Showing posts with label gun. Show all posts
Showing posts with label gun. Show all posts

Monday, November 28, 2011

A Very Scary Hole in the Wall

I am taking this story from my friend’s recent experience at his house; it is all too familiar to many, including me. I’ll preface this with saying that the guy in the story is not a bad person, but rather just made a bad series of choices. No hard feelings.

If your friends are drinking and have guns, don’t let them handle them with ammo. We all know someone, somewhere who has seen or heard of someone making a mistake that hurt or killed someone being careless. I would hate to be responsible for the death of anyone unless it was purposeful; I could at least live with myself if it were. The events that unfolded the other night were foreshadowed early in the night, when the liquor and beer was just coming out.

We all were outside on the porch drinking beers and BBQing the most amazing burgers I’ve had in a while when another person, whom I had not met before, came outside.
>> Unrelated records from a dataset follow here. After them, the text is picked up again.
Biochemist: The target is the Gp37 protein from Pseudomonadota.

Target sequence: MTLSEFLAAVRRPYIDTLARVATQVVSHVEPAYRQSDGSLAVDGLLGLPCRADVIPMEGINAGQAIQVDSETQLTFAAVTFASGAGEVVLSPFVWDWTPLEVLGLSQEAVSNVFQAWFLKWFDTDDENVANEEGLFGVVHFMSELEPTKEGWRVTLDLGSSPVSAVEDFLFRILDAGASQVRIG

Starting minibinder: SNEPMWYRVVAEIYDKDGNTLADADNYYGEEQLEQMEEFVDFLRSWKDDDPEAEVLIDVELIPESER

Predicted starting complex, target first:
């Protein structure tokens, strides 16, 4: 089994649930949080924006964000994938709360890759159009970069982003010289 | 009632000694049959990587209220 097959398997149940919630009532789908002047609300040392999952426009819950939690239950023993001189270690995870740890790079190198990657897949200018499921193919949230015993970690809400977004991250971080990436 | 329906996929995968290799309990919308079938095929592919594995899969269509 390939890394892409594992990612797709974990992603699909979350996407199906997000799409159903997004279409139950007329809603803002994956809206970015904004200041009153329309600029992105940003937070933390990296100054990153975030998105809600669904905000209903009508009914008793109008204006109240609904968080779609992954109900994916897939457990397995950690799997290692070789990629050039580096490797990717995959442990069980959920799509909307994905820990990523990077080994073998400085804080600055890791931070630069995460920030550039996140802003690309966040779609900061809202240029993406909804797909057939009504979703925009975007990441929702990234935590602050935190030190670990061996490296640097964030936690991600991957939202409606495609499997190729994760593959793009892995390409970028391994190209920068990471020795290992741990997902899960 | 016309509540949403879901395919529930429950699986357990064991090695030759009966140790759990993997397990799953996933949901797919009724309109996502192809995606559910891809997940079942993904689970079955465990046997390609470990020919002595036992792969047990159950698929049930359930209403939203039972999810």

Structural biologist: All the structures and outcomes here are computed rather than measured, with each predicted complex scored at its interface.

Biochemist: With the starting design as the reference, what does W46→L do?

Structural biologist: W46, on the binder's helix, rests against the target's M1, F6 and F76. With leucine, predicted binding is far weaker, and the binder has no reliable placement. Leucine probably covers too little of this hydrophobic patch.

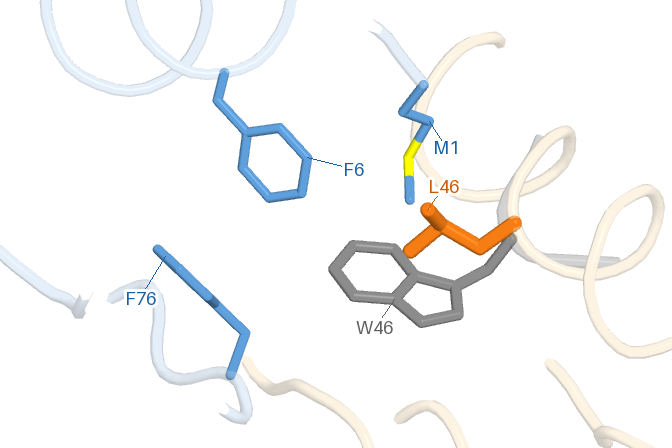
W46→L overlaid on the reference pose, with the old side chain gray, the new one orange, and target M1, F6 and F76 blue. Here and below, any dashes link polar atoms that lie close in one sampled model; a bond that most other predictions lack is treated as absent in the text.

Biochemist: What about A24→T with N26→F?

He noticed that I and three others had pistols on our hips in holsters. I say again: “IN HOLSTERS”. This guy tells us he has his gun and out from his winter coat he fishes a 9mm Smith and Wesson pistol. The first indicator of trouble was the guy’s nonchalance of weapons safety. He waves the muzzle around and crosses my friend’s chest with the bore. I fought off the urge to just cold cock the guy right there.

He had not even had the gun in hand for 2 seconds before he did something dangerous and lucky for him, we are all very comfortable. My friend who had just been muzzle swept calmly asked the guy to clear the pistol “just for a sanity check” as he put it. I may not have been so kind if it had been my flesh in front of the gun. We saw the pistol was unloaded, but did have a loaded magazine.
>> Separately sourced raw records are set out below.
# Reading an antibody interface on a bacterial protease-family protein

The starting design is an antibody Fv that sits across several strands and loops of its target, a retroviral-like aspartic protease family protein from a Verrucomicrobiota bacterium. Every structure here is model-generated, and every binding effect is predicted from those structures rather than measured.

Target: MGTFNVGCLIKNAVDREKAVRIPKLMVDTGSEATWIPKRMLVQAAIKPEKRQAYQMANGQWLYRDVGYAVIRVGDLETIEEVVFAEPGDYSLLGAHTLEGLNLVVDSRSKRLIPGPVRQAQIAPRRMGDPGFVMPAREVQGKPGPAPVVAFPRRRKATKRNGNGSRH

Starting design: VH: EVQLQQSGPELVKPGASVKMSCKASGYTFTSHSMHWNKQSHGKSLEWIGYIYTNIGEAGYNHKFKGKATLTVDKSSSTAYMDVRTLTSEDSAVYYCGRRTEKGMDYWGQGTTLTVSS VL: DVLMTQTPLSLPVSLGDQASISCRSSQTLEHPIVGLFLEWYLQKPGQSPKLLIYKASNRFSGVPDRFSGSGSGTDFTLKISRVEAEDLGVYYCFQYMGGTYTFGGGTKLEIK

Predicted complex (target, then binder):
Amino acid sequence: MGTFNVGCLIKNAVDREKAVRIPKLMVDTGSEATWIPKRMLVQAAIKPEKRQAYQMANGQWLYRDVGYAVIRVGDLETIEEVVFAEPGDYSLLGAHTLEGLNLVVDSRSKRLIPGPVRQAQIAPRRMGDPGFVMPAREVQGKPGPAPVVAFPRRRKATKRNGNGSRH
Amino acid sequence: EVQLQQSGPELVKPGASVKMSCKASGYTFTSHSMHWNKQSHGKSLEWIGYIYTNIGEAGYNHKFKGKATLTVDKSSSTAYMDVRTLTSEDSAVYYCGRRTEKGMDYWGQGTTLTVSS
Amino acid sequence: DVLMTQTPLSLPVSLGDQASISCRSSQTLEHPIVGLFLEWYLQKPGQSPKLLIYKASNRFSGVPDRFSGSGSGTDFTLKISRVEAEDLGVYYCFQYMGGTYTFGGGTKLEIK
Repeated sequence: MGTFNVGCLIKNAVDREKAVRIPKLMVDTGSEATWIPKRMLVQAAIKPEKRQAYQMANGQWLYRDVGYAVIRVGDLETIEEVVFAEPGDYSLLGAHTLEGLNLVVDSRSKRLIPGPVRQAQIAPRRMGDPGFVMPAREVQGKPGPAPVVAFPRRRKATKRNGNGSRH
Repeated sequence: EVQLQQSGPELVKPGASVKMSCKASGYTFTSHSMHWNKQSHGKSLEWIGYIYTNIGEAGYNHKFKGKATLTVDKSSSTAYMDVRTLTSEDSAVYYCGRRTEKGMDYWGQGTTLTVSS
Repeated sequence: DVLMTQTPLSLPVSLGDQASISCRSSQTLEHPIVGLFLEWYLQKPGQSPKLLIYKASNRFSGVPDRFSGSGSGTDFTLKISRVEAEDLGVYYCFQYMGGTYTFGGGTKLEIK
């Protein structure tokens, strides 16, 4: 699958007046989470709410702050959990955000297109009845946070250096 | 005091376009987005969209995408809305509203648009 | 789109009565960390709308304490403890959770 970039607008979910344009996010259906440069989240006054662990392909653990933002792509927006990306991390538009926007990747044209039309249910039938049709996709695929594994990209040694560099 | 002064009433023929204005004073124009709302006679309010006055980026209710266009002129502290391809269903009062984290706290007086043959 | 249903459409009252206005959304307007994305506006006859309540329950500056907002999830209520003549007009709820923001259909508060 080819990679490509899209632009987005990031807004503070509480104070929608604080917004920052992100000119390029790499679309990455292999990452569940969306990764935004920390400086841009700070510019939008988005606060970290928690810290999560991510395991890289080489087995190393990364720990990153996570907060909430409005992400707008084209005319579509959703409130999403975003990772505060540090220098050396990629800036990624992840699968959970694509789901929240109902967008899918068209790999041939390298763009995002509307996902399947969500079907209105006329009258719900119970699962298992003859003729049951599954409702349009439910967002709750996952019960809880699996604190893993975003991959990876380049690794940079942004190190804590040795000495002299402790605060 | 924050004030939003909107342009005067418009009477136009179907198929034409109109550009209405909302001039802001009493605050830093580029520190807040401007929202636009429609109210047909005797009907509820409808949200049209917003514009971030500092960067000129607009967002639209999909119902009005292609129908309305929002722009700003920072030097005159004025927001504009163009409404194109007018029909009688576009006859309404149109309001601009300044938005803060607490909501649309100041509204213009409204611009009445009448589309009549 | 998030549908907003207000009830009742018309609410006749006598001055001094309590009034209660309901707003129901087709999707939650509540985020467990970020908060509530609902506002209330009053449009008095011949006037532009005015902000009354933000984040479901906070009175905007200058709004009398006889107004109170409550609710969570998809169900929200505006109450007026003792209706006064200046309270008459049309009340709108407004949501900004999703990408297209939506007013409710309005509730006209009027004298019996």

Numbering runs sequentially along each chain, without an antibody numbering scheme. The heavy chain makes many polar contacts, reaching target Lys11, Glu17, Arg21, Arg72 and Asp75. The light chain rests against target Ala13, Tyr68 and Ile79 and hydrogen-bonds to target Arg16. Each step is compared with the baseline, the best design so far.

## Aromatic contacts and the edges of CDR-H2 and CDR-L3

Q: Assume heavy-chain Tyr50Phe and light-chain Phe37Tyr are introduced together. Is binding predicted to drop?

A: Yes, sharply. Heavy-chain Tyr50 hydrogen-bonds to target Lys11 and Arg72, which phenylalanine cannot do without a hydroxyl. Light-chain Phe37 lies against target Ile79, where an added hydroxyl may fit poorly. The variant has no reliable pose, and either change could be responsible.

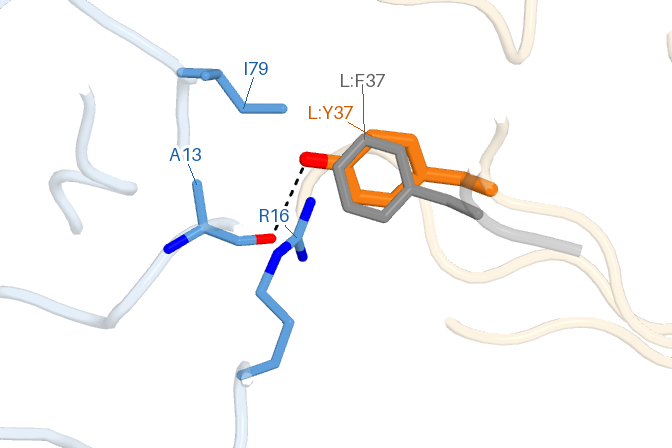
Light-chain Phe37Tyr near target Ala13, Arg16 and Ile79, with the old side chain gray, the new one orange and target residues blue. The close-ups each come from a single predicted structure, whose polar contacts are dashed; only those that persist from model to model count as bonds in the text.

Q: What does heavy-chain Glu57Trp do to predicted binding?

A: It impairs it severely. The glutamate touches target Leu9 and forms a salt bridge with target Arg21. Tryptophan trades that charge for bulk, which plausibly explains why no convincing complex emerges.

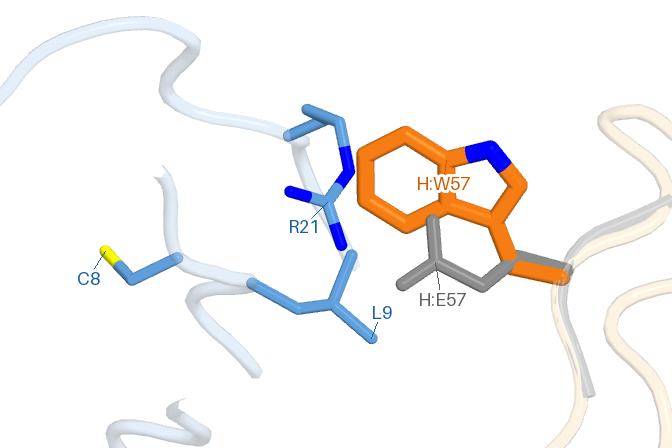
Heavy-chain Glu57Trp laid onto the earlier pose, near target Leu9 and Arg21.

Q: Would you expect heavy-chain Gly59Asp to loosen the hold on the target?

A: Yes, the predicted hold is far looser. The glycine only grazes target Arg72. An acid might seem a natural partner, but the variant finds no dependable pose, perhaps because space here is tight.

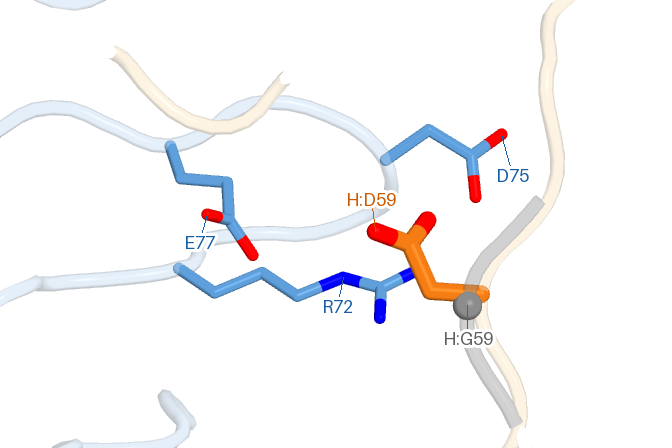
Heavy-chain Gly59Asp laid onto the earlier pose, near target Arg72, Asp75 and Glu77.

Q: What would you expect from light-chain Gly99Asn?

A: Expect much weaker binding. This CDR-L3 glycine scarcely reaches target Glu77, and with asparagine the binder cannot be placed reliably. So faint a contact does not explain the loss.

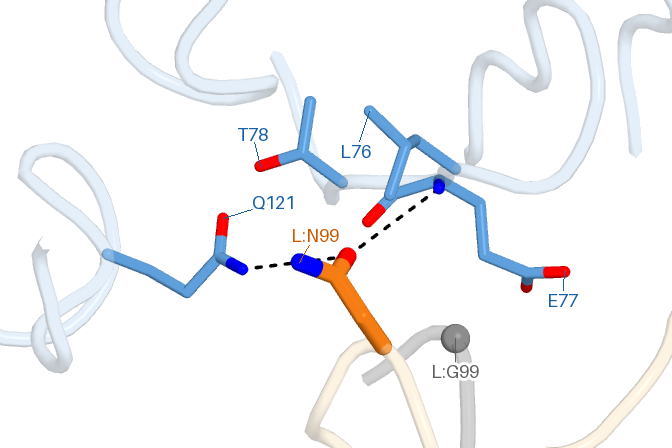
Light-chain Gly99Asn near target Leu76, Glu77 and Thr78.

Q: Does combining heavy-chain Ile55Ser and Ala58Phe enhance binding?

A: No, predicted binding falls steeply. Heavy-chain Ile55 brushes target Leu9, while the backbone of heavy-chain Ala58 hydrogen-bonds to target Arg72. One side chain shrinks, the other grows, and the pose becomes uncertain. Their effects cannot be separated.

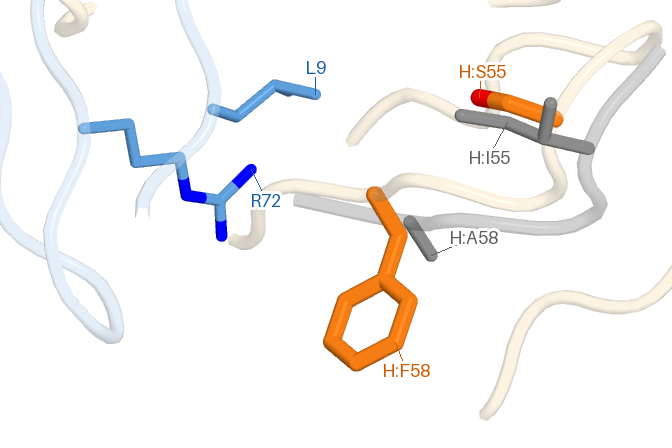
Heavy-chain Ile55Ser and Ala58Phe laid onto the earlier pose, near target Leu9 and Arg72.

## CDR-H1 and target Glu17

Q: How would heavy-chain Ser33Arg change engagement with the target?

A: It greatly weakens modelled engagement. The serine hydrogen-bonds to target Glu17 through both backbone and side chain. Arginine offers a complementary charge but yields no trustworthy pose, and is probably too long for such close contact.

The rest of the night went on without incident as we all dined on cow flesh and beers; a little whisky visited our lips as well. After my meal, my family and I left the house for home. We wished everyone well and headed home.
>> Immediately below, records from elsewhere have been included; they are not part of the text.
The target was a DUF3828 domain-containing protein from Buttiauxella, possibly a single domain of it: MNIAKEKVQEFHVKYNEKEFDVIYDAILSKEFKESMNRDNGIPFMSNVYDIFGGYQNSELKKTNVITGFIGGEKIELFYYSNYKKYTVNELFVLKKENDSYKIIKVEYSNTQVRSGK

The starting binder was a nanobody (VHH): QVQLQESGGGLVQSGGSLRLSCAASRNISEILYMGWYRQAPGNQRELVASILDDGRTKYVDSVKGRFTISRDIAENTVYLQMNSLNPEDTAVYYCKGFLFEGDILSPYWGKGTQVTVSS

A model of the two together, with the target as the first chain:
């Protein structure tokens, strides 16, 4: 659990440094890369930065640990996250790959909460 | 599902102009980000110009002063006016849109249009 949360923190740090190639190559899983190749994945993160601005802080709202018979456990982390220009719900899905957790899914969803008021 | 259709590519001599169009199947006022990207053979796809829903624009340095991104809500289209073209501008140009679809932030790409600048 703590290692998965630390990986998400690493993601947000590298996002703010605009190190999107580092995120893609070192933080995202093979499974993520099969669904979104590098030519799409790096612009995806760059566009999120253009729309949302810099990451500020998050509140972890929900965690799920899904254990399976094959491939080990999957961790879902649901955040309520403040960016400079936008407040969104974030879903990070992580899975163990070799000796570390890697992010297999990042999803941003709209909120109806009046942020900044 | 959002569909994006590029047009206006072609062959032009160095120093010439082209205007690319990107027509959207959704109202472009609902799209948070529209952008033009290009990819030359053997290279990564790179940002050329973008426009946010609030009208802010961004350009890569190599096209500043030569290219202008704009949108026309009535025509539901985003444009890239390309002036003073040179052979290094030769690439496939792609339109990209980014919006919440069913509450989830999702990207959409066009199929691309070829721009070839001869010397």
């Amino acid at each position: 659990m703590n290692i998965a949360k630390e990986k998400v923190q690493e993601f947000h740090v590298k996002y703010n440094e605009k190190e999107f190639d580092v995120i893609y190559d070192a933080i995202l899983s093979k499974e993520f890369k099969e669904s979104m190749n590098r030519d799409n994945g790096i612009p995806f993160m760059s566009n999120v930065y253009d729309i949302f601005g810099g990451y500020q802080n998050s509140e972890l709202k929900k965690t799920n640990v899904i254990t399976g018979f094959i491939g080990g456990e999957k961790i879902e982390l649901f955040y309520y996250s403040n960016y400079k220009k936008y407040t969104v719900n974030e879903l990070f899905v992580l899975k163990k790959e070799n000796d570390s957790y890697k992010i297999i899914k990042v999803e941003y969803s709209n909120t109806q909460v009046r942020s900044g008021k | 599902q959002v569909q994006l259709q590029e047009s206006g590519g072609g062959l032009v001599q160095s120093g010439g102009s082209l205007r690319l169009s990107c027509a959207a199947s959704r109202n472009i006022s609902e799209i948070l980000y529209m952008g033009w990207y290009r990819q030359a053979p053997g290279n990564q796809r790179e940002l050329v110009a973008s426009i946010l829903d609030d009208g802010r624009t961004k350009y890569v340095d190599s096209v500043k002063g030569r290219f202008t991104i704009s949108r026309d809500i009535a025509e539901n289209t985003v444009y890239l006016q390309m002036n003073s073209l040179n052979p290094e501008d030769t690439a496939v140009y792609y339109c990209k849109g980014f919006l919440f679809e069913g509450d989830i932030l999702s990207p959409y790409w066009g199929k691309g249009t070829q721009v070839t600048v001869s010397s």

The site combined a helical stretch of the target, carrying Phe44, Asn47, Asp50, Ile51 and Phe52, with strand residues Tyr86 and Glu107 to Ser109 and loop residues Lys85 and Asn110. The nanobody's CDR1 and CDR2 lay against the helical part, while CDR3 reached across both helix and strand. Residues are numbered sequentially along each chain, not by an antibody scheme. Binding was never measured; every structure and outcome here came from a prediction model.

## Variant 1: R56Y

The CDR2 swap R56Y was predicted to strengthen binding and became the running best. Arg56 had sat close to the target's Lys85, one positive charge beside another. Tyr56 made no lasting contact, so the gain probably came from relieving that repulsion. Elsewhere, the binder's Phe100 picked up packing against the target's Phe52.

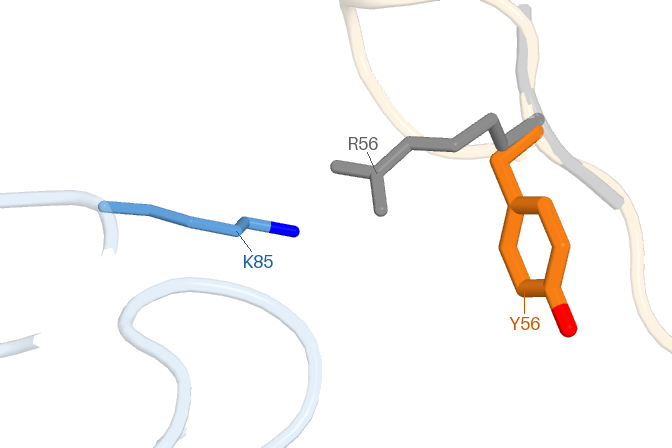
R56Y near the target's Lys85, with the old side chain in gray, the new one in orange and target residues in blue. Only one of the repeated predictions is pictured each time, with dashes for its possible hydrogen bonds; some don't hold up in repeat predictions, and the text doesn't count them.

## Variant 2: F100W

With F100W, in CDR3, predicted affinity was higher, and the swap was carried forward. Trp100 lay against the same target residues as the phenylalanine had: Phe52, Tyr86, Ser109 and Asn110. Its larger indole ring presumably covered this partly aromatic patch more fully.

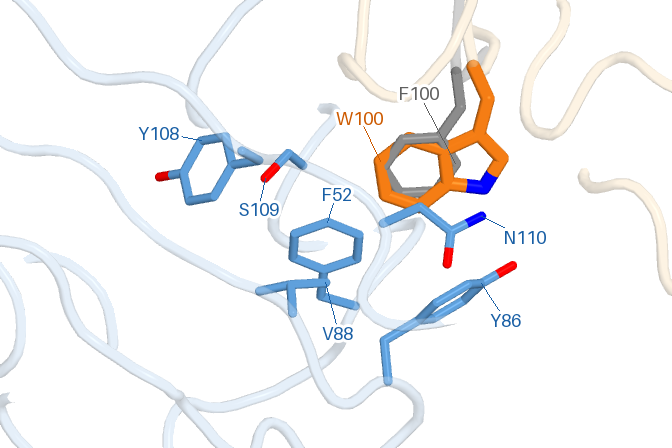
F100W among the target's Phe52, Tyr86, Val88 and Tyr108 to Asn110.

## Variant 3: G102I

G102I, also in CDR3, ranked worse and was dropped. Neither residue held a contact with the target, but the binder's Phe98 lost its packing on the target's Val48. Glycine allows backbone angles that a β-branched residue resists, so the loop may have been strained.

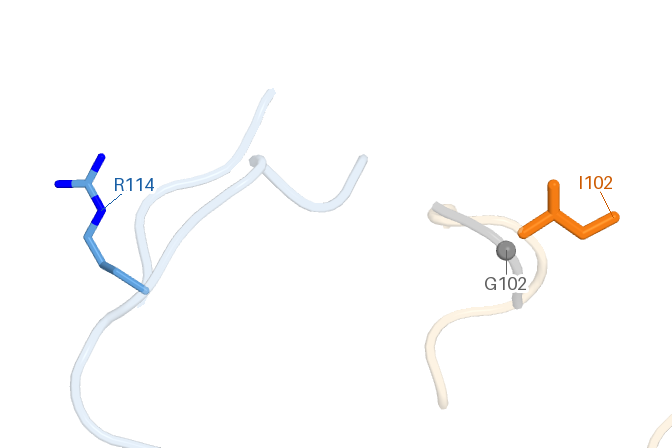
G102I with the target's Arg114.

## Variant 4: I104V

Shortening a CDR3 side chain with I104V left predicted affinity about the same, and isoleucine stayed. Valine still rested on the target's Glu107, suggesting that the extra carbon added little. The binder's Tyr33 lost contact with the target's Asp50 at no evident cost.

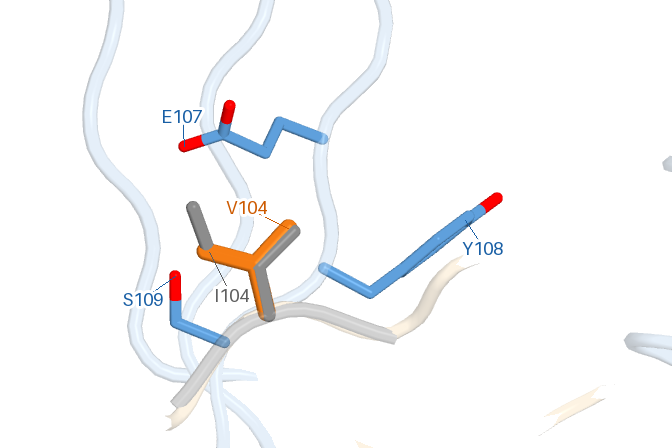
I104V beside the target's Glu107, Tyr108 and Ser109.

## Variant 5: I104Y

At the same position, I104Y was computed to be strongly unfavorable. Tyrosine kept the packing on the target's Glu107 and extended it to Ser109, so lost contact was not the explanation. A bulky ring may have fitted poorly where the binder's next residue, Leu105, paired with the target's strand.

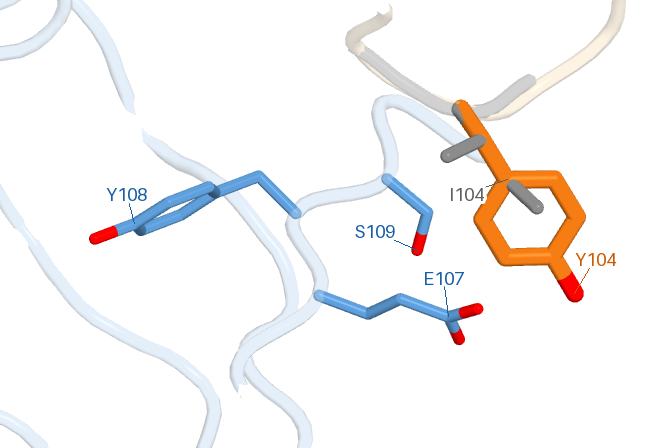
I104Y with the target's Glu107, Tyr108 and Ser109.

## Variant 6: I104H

A little while after we left, the remaining four men were inside the house talking while the aforementioned gentleman was showing off his 9mm. My friend’s two young daughters were winding down for the night and his wife and two female friends were chatting in the kitchen area. Suddenly, the guy slaps the loaded magazine into the pistol, which had been locked open, and chambers a round. He then proceeds to pull the trigger and a round fires, bounces off a nearby desk and buries itself into the exterior wall of the house.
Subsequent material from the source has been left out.